For me trapping works but it's like, for the amount of time that range is available it's not worth training in it in my opinion. Another opinion:
You could level the same argument against anything taught at the MAP Meet, but that's not what they're about. I use it all the time, but only for a heartbeat in time. For me it's why I'd like to debunk the trapping hands myth. The job is to strike, trapping is just a tool in the toolbox that facilitates that.
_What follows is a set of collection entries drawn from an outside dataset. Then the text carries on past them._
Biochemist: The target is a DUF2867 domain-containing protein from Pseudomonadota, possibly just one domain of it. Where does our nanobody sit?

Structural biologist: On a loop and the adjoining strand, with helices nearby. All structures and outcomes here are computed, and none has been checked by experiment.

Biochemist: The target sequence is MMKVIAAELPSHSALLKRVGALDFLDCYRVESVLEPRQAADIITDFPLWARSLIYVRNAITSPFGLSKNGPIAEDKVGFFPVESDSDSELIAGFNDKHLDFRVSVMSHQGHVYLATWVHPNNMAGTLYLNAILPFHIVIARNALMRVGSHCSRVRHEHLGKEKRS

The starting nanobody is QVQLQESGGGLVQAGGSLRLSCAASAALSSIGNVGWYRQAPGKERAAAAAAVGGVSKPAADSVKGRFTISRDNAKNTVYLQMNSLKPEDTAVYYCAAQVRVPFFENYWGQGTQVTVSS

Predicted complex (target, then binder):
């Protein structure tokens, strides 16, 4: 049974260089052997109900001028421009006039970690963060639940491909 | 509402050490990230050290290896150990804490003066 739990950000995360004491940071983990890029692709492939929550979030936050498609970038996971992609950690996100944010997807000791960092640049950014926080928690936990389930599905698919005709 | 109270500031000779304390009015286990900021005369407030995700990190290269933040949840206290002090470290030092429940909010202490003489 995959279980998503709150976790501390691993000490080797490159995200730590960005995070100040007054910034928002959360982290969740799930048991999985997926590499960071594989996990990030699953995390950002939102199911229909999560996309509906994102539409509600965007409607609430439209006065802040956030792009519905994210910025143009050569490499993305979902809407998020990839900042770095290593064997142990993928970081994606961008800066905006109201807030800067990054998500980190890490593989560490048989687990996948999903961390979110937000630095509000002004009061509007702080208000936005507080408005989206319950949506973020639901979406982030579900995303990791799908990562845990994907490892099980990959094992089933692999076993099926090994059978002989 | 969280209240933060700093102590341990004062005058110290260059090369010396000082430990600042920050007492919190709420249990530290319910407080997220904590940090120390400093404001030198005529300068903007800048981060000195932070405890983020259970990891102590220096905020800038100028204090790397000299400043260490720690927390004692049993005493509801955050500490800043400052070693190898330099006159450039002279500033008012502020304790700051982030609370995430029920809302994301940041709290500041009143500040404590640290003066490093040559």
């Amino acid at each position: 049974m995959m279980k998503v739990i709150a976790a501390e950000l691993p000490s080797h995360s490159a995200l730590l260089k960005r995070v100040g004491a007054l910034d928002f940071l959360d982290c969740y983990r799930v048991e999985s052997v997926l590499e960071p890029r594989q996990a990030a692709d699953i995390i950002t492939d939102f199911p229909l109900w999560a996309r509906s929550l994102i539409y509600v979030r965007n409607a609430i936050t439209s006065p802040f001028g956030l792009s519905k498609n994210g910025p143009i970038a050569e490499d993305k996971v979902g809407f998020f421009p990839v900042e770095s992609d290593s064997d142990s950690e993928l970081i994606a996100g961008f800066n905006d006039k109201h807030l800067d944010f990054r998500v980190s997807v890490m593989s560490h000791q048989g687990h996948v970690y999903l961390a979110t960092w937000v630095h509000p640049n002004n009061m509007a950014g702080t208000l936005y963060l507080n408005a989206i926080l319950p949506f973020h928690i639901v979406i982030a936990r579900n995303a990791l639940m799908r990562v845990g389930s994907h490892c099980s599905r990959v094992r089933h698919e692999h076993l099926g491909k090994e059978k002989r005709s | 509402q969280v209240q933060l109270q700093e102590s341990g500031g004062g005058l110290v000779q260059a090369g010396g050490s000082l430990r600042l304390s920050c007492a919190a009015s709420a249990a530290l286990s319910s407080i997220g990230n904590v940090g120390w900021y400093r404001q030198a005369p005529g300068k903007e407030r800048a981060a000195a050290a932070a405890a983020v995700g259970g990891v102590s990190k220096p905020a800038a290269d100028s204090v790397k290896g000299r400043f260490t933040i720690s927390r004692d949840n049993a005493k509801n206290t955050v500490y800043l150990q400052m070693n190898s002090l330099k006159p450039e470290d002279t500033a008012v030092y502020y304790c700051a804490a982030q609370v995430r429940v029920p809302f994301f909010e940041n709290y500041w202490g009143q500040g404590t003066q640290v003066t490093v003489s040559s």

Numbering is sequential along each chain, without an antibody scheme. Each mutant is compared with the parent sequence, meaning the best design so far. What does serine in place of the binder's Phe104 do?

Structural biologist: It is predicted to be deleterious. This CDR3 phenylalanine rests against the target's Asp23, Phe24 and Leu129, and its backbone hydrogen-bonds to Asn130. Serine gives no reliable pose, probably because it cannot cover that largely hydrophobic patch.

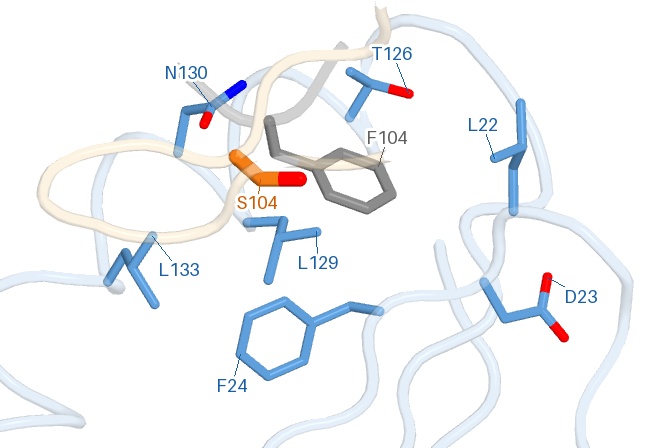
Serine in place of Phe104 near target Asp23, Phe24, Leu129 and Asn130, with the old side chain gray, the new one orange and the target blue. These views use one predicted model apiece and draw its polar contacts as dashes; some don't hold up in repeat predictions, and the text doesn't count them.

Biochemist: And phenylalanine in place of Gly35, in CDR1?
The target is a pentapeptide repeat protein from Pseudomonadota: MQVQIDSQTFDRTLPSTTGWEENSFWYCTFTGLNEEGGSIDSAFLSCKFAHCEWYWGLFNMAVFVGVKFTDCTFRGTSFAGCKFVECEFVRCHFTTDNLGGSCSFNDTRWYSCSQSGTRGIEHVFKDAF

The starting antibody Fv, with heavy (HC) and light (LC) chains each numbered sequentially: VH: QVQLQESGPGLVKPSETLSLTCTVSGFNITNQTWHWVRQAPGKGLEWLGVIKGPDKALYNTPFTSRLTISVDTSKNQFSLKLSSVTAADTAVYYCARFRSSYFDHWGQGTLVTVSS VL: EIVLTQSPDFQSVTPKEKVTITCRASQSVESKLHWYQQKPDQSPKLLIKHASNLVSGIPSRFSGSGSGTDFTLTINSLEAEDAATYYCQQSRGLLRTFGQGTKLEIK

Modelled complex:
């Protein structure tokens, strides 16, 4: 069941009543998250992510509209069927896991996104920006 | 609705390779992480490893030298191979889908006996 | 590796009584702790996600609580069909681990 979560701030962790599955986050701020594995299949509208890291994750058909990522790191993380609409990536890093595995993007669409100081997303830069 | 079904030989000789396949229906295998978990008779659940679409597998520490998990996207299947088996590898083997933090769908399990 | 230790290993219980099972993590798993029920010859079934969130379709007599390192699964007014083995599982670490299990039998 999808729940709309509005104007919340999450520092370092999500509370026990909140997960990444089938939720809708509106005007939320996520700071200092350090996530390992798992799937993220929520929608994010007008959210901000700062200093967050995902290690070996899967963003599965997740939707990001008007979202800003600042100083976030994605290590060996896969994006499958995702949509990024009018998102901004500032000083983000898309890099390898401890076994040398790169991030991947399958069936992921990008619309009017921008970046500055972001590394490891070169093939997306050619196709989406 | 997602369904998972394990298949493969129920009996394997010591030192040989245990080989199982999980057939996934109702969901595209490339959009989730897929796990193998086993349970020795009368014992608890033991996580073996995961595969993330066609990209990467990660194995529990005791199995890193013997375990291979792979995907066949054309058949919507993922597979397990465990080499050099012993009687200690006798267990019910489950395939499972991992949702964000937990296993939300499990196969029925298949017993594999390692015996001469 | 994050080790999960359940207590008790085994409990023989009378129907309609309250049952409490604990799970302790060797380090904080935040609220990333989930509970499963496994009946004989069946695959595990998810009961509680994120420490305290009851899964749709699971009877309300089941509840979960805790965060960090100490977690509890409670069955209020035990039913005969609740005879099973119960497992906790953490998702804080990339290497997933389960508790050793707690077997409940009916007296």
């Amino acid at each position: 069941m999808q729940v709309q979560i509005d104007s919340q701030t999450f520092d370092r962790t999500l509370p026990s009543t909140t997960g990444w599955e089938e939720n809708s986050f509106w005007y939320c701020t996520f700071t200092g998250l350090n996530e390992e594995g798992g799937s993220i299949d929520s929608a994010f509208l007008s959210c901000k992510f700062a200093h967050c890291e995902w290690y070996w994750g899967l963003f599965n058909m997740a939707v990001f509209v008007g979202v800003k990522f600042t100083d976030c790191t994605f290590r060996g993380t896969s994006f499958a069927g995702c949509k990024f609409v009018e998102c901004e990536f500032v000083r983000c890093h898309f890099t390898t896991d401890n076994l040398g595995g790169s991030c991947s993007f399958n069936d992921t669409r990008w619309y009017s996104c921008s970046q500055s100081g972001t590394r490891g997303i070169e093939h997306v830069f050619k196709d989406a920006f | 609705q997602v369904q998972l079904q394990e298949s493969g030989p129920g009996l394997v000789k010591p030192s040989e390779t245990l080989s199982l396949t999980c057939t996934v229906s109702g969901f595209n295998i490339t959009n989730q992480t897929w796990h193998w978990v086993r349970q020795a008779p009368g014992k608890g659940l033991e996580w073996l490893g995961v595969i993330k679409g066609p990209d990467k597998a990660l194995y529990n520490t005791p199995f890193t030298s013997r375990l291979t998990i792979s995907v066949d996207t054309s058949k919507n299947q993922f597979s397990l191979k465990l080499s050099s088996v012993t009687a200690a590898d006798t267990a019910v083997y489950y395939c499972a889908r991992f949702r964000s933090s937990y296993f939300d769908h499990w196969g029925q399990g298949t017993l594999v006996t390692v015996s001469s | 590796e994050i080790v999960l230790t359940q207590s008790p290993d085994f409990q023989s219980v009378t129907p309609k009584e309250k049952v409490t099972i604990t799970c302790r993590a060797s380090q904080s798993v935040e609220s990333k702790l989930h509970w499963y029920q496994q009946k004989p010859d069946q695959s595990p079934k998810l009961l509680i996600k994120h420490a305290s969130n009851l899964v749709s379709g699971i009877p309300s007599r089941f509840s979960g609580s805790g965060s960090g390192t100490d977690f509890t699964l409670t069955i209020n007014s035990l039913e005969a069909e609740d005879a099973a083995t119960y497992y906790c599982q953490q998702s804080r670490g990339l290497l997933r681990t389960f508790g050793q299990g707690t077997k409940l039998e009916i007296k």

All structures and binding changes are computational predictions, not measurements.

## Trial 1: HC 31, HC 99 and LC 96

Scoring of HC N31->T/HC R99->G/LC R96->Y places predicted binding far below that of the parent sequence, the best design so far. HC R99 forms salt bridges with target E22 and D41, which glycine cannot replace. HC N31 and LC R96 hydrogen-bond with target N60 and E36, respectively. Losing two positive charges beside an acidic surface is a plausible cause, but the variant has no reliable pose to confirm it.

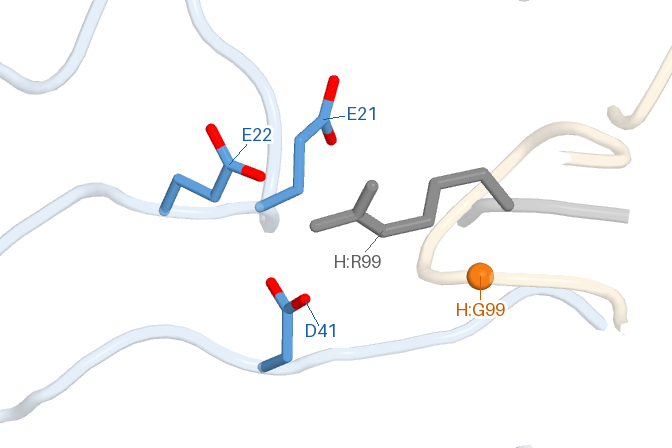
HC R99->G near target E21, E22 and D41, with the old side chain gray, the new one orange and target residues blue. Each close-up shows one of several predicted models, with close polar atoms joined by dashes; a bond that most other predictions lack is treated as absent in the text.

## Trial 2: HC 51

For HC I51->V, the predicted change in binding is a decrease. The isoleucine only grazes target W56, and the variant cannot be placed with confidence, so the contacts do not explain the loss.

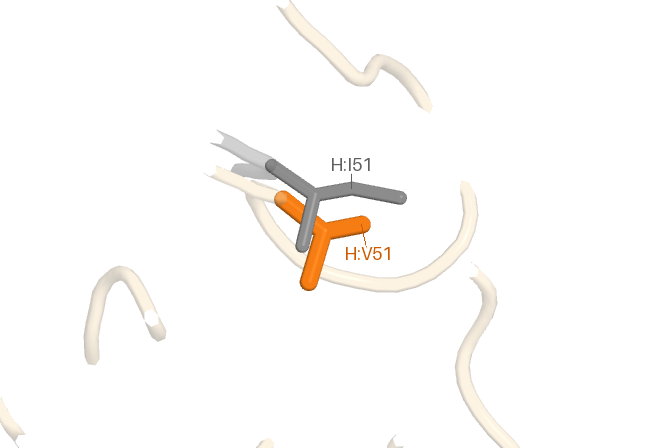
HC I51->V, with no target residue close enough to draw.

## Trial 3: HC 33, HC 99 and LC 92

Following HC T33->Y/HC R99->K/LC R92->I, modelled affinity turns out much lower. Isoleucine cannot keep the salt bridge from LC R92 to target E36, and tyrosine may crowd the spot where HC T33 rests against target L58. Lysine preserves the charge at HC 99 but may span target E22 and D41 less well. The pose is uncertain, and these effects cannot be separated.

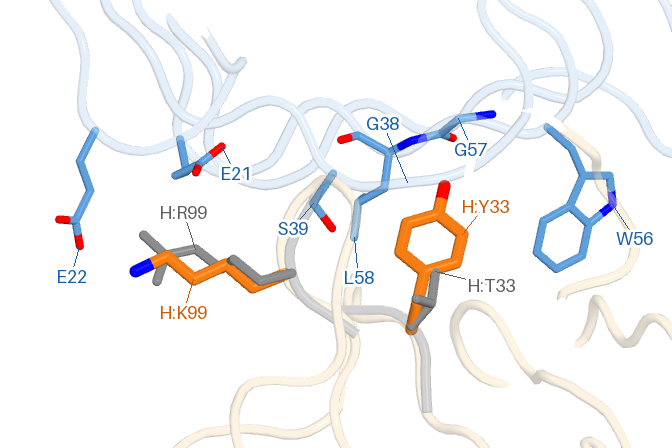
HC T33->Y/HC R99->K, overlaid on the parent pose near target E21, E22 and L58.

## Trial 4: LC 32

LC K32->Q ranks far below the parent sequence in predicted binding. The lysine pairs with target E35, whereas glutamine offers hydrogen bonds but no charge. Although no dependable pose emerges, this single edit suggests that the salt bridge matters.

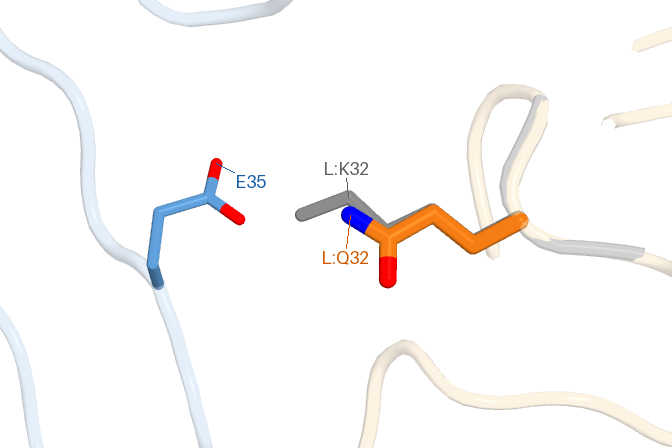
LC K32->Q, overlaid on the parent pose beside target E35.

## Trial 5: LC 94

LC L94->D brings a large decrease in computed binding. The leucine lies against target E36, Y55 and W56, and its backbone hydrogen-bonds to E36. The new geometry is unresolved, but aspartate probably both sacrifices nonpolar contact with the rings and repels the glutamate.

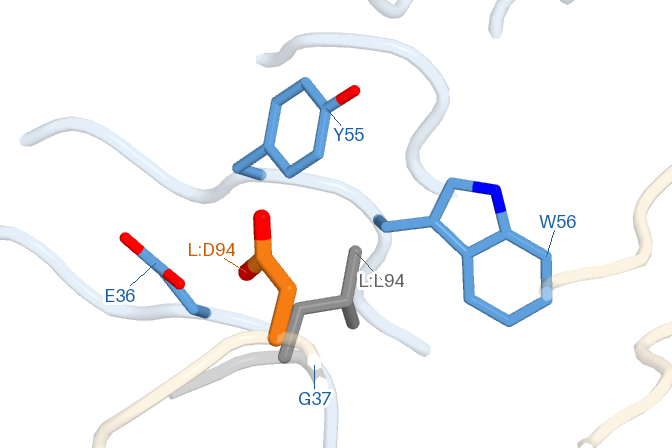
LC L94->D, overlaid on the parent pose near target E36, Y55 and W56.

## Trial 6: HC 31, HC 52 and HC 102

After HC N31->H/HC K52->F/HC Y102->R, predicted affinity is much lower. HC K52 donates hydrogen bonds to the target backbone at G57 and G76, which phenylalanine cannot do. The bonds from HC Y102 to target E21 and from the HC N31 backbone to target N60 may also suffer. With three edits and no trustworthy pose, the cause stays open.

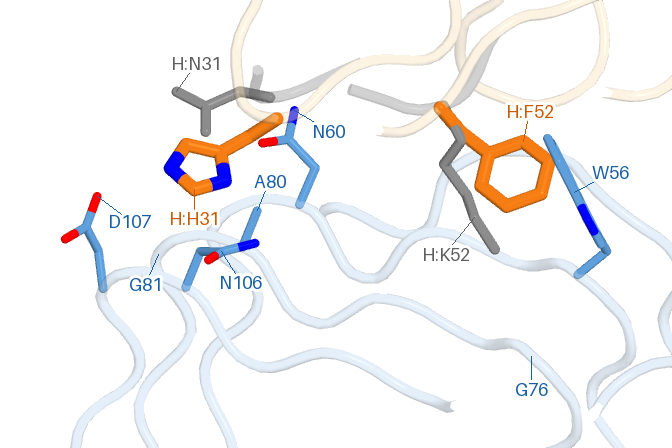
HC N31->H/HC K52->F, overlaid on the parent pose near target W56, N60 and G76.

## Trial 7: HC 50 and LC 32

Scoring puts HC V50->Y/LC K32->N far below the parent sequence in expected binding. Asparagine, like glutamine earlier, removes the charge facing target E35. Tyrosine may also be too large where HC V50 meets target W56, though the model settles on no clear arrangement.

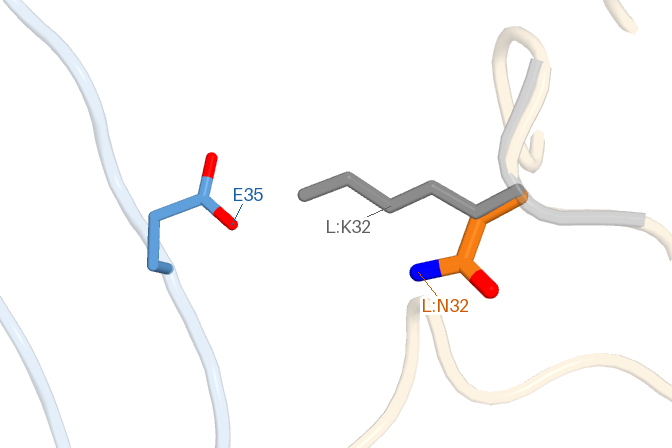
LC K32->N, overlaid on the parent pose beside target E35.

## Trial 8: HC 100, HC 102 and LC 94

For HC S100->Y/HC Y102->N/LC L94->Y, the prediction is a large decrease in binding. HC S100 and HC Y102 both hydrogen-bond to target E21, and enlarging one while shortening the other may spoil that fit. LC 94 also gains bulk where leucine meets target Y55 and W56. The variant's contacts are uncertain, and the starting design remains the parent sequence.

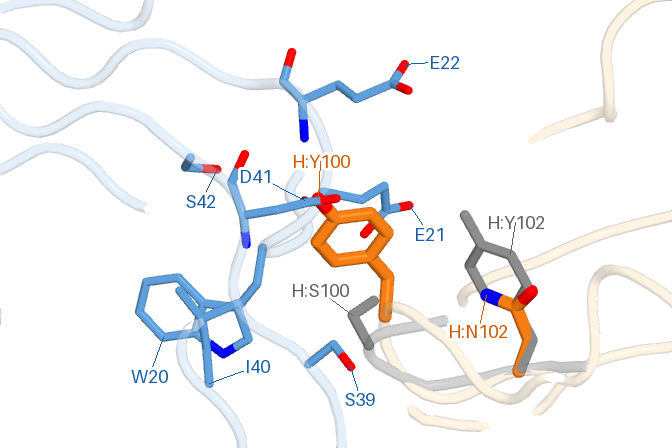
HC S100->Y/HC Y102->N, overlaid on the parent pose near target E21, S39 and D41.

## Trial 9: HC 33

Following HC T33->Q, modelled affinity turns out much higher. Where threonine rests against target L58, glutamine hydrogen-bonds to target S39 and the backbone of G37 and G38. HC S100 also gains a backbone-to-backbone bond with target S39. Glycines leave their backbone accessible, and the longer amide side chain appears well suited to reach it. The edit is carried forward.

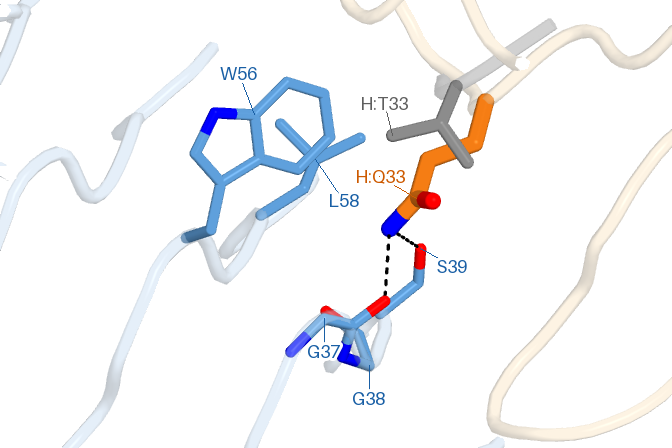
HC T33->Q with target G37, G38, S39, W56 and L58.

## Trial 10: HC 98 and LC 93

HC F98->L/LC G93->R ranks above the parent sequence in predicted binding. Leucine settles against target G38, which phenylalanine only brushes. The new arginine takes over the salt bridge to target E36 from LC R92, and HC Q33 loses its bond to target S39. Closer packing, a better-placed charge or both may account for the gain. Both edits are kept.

I could level it against a lot of stuff that's true, but I'm not I've seen trapping demoed quite a bit, I've seen it talked about but rarely applied and when it is it's usually by someone who has never actually studied a trapping art. And it's never applied the way it is trained or demo's, to be honest applying it to modern empty hand fighting is like trying to apply wrestling hand fighting to MMA, tools suited for a different environment and different time And the myth of trapping, are you talking about from a Chinese point of view, if so that should be fun as I've seen wing chun sifu with decades of experience still not agree on what chi Sao is for, what they are trapping for
You can get those demo's in any wing chun school, issue is the timing energy and motion is from an artificial platform which makes it largely irrelevant, empty hand wise it only makes sense if your opponent uses an extended guard down the centre and you are also preoccupied with attacking the centre, you then have to move his limbs in order to continue to hit him, if he doesn't extend his guard, doesn't care about the centre that much and with draws his strikes then it's probably not that useful
It might be interesting exploring how it might be a tool to lead into grappling as well as into striking. Sounds interesting anyway!
I know. But I'm interested always to see if anyone can bring anything new to the table. Due to Simon's history and affiliations I'm intrigued at least.
Some of that looks alright/reasonable some I'm not so sure. What do you think? The stuff which involves pushing the guard in to momentarily create an opening in entry and the following back if the jab seems fine but the multiple trap stuff seems completely unrealistic to me. The fact someone like Rick Young sees value in it makes me hesitant openly write it off wholesale though, although that is my instinct.
Rick young could probably make anything work he is that good but that demo is exactly like most of the trapping demo's, uki moving slower than his opponent, uki passive in defense, no footwork or countering. No head movement, allowing multiple replies to a single strike without responding and so on Trapping works under those conditions and certain other ones but there is a reason you don't see anything like that in MMA or actual sparring unless you are much better than the other guy or unless he does southern Chinese arts and wants to play that game lol A fair few southern Chinese arts discovered that if the only person doesn't want to play trapping it's hard to make it work the hard way in Canton over 100 years ago and changed accordingly, wing chun wasn't one of those
Trapping does work, I can do it against people. It's just not worth spending too much time on because the range is so small.
Muay Thai fighters have been hand fighting/ trapping/ clearing hands for donkeys years. It’s just one element and a fleeting moment in a fight as part of an holistic whole of striking with the hands, elbows,knees, shin/ feet, and clinch work. Boxers also clear hands or manipulate their opponents guard somehow to get through or off balance or drag out of position or create space safely or close in and have done for years. Fedor used to clear a hand and strike in his fights. Of course sub wrestlers and grapplers hand fight and clinch. Judo guys grip fight. Sumo guys hand fight and push/pull. It’s not as fancy looking or flowery as other styles that claim to do it and a bit messy maybe for people to fully respect or bother trying to understand but it’s right there to see working in full contact situations. No style owns anything. If it works, it works and is seen working.